Quartzite formerly used as money in West Africa has become a desired collector's item.  It is reported that "These quartz stones with conically drilled holes ( from both sides )were a popular high value money form in West Africa, particularly amongst the Asante ( in modern day Ghana ) from the 17th Century onward. Each piece measures approximately 2 inches ( 5 cm ) and weighs about 3 - 3.5 ounces ( 80 to 100 grams ).
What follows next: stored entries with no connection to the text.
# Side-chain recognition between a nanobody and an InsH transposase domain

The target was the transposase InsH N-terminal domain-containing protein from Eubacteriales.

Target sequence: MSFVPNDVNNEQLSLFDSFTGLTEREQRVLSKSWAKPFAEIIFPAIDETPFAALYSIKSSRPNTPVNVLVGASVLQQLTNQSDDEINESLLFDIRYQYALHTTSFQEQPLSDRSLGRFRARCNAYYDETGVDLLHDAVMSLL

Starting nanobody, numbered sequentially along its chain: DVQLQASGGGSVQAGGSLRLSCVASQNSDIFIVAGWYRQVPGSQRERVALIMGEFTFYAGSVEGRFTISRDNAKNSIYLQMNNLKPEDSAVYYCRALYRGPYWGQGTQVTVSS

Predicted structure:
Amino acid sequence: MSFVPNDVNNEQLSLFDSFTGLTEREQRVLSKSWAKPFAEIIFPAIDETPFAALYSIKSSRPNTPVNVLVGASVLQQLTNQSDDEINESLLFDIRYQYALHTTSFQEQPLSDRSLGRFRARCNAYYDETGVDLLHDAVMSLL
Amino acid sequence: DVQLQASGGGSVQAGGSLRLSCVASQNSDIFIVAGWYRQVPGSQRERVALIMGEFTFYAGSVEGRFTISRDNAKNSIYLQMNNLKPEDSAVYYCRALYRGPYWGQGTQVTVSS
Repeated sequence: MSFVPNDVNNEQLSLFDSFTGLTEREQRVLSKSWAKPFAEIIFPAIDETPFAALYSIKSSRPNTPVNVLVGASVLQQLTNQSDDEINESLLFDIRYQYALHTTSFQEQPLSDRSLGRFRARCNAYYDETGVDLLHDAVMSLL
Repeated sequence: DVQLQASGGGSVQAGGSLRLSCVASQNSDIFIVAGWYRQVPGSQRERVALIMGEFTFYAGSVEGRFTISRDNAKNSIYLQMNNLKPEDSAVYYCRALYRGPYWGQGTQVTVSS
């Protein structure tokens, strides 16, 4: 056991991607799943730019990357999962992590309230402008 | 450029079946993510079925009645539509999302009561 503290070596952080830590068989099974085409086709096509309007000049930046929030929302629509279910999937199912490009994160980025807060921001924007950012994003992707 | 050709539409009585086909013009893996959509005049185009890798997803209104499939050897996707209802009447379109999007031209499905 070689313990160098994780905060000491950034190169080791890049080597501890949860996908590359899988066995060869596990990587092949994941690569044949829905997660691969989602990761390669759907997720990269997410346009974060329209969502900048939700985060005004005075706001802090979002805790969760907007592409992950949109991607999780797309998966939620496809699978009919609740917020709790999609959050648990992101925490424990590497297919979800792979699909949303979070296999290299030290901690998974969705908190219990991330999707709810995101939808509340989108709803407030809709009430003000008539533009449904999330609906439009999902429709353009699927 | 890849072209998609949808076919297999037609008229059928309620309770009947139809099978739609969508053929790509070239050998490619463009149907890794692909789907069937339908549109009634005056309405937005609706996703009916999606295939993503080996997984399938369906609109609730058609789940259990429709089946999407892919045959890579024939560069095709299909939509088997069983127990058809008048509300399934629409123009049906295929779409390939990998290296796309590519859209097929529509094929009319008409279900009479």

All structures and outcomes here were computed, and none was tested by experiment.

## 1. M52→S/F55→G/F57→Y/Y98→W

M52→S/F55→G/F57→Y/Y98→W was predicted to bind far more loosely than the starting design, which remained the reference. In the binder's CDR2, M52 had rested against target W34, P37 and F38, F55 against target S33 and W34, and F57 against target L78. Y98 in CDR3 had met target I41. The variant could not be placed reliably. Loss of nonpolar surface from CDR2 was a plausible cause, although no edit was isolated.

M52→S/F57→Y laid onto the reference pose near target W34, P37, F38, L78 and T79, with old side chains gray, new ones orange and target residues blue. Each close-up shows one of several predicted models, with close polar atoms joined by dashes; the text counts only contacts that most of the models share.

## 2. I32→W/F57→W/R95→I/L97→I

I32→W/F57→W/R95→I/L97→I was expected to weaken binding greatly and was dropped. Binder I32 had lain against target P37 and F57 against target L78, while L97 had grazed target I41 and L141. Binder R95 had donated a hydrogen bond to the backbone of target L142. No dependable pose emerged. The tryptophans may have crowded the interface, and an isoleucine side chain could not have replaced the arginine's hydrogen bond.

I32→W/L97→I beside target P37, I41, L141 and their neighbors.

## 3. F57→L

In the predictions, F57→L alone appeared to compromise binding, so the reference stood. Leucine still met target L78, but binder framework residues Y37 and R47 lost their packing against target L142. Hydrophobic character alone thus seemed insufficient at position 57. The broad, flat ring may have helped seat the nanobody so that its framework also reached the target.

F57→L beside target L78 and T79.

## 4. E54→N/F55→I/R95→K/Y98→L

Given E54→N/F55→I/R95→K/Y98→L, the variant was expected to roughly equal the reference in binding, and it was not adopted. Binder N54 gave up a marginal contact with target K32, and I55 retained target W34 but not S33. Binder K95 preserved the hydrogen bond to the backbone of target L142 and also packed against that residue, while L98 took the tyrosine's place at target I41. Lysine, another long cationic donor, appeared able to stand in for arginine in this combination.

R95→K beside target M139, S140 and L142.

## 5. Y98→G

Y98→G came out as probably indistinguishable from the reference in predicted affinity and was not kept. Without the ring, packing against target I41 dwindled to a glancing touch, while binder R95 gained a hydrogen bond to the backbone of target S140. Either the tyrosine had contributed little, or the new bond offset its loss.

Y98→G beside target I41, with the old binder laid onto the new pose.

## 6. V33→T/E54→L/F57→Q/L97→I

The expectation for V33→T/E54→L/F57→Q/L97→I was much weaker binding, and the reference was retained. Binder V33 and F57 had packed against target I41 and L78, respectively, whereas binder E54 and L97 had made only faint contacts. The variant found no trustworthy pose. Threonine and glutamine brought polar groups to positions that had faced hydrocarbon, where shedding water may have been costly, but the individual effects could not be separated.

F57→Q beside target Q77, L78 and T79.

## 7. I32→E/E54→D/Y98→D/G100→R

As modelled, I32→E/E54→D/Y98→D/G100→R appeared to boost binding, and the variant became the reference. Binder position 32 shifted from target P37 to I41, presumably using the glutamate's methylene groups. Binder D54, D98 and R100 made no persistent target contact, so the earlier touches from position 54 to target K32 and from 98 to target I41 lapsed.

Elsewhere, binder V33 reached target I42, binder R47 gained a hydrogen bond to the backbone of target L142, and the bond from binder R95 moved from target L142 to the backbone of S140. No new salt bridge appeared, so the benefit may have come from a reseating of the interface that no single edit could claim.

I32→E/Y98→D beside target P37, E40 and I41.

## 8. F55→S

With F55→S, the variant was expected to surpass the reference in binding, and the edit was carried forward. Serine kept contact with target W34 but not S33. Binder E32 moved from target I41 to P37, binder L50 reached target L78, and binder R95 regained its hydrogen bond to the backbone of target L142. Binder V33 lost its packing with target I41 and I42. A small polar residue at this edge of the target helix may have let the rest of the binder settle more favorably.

It was believed that these fell from heaven with magical powers and were sometimes ground into a consumable dust." (www.pomexport.com)
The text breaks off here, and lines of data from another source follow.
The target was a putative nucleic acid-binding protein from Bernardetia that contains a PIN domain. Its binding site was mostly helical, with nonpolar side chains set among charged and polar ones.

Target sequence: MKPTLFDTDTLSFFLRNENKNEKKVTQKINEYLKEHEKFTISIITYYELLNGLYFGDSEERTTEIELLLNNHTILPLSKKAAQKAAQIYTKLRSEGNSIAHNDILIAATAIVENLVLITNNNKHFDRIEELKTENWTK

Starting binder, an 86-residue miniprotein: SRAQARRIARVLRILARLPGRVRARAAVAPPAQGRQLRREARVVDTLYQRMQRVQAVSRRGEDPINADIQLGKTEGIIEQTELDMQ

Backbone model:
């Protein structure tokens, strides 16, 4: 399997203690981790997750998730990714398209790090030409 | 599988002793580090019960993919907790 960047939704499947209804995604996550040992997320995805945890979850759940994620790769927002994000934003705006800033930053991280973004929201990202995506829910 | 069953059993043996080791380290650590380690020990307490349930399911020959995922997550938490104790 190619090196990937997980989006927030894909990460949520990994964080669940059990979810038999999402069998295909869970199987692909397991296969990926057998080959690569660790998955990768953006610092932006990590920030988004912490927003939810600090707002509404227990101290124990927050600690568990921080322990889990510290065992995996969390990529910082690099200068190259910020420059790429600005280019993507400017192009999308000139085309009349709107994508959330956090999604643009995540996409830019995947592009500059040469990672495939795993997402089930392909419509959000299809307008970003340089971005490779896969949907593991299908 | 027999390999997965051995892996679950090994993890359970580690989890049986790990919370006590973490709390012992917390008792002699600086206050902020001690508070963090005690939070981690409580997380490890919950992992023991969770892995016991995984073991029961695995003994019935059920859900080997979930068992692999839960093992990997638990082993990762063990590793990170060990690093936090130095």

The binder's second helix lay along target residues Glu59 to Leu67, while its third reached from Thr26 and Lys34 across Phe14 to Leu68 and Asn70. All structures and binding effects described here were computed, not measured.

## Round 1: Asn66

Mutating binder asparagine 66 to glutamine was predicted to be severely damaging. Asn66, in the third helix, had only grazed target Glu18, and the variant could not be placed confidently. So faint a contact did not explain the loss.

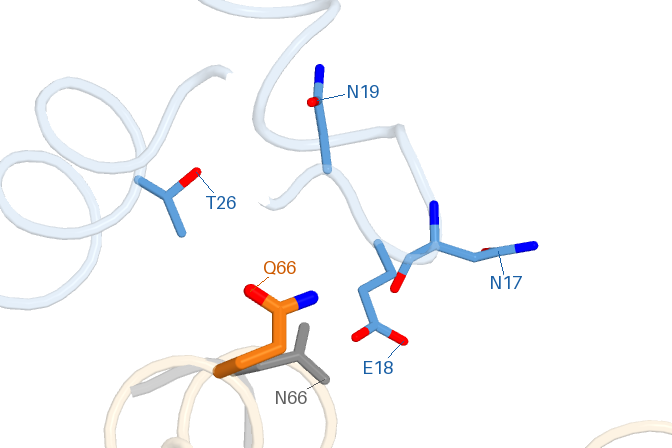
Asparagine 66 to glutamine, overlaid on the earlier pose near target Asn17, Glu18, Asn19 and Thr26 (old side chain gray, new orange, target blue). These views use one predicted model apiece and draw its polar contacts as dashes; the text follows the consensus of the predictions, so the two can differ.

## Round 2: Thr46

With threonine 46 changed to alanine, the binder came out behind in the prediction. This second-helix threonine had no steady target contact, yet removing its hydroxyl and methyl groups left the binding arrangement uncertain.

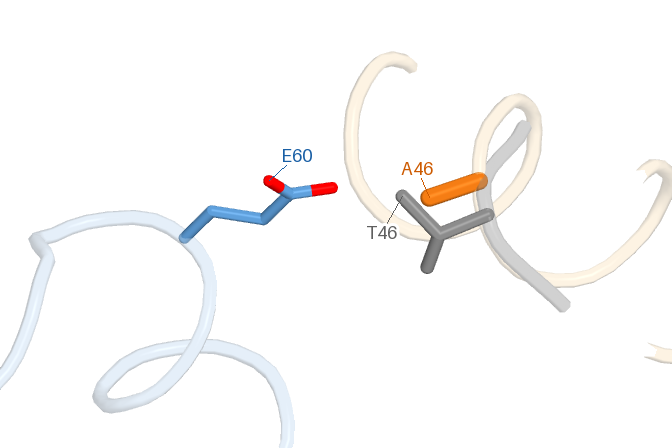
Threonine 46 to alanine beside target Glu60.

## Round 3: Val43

The following sculptures, though not examples of the use of quartzite as a gemrock -- i.e., their sizes are greater than the general limits ascribed to gemrock use in this document -- seem noteworthy here:  “Statues carved from a  ... brown-and-white swirled quartzite - such as the enormous head of Amenhotep III (circa 1390-1352 BC)[a grandfather of King Tut]  - that looks as though it was smoothly poured from a soft serve ice cream machine.”  (undated circular “Brooklyn Museum features an exhibit of ancient Egyptian art from the British Museum”).

SIMULANT:

***Snow quartz - white, "matte-finished tumbled pieces [of bubble-bearing silica glass] . . . produced by 'fusing quartz' and then rapidly cooling it"  is described as a so-to-speak man-made quartzite by Johnson and Koivula (1999). - [Hardness of glass is only 5-5½  as compared to 7 for quartz, the main constituent of quartzite.]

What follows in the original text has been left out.